Ближе к вечеру новый глава семьи раздобыл для сестры плошку горячего риса — заплатить пришлось вдвое. Сам он удовольствовался тем, что вылизал плошку и выпил глоток воды. Потом Цы устроил простецкий навес из веток; ветками же устелил он и ложе для девочки. Он объяснил ей: родители отправились в путешествие на Небеса, и теперь заботиться о ней будет он; Цы специально подчеркнул, что Третья должна его всегда слушаться и что скоро он выстроит новый большой дом с садом, полным цветов, и с деревянными качелями. А потом поцеловал сестру в лоб и подождал, пока она заснет.

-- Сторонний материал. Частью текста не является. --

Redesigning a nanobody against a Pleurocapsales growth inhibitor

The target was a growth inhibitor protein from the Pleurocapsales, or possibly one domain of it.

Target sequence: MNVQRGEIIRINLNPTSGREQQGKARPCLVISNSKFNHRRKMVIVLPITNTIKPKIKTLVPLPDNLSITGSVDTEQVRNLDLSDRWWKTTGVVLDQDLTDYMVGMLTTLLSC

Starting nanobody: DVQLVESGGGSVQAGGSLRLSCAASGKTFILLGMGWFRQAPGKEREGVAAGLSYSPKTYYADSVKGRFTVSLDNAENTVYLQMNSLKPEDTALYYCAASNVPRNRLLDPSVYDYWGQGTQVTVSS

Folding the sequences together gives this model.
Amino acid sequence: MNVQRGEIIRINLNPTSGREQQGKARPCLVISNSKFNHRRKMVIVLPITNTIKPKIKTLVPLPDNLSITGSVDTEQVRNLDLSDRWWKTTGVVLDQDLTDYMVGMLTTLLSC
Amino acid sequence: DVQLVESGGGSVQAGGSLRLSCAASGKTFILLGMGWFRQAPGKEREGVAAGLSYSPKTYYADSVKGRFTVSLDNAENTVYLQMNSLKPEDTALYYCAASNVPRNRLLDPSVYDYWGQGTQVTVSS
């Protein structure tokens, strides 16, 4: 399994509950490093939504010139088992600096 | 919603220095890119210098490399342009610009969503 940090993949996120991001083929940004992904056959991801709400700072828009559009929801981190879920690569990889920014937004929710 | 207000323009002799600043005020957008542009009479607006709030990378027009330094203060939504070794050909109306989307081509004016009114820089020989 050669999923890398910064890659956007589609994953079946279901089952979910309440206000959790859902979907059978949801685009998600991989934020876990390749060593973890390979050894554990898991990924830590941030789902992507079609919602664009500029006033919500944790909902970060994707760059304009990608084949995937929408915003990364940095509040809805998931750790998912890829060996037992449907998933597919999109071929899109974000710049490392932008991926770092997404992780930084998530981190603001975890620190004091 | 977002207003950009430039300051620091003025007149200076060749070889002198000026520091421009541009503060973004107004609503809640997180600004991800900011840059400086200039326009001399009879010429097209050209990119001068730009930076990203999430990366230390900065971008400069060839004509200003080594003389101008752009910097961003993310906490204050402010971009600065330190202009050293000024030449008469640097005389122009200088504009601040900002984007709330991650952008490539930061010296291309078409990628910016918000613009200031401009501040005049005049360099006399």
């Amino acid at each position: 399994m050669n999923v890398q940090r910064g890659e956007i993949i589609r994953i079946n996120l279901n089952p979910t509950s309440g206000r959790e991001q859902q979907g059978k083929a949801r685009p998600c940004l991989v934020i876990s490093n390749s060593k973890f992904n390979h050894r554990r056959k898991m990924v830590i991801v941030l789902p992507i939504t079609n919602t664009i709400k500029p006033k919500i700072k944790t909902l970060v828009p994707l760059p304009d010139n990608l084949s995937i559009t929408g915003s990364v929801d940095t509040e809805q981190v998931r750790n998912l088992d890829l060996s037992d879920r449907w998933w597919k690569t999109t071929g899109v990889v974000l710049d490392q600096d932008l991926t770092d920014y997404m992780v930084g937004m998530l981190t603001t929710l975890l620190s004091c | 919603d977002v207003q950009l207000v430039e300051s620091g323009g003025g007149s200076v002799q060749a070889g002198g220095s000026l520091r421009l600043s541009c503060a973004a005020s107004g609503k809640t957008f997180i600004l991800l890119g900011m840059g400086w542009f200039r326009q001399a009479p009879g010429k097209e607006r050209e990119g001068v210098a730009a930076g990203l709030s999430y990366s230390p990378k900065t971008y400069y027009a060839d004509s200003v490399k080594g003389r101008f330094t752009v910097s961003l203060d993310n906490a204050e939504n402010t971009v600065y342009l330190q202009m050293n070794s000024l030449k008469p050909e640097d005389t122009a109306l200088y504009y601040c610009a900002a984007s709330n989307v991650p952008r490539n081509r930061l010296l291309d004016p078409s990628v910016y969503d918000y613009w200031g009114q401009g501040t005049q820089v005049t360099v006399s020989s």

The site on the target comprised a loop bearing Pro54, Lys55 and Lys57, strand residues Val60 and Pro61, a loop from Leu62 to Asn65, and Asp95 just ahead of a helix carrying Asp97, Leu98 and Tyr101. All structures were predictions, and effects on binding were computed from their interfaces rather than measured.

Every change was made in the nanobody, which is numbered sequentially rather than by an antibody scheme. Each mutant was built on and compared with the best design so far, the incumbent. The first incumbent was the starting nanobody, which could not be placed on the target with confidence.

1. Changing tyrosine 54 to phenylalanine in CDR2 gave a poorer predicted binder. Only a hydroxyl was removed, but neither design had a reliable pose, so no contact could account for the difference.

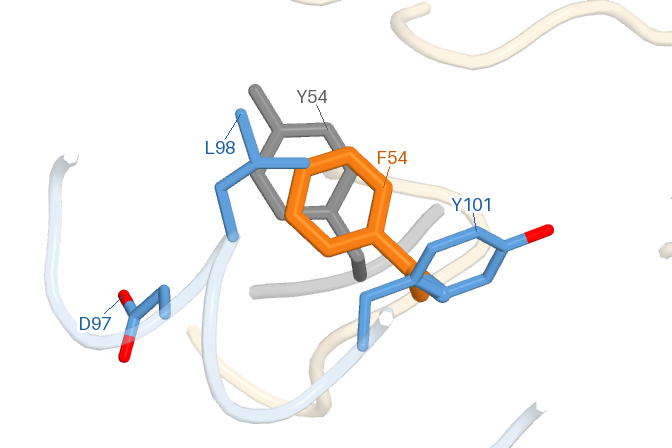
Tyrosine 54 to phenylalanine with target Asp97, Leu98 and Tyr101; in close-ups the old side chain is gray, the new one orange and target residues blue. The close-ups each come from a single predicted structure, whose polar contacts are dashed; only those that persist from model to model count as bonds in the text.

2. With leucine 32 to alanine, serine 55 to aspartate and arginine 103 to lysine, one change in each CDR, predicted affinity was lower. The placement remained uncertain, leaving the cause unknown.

Как только Третья закрыла глаза, Цы еще раз обыскал сундук, как будто — хотя сам уже из него все вынул — деньги могли чудесным образом спрятаться где-то внутри. В последних лучах заката он с горечью завершил поиски, перерыв все вокруг: заглядывал под циновки, камни, обломки досок и с наступлением темноты признал свое поражение. Не было сбережений, и красной шкатулки тоже не было. Наверное, их кто-то украл, подумал Цы. Перед ним встал неразрешимый вопрос: если батюшка за шесть лет трудов скопил только сто тысяч, как же теперь достать четыреста, которые требует Премудрый?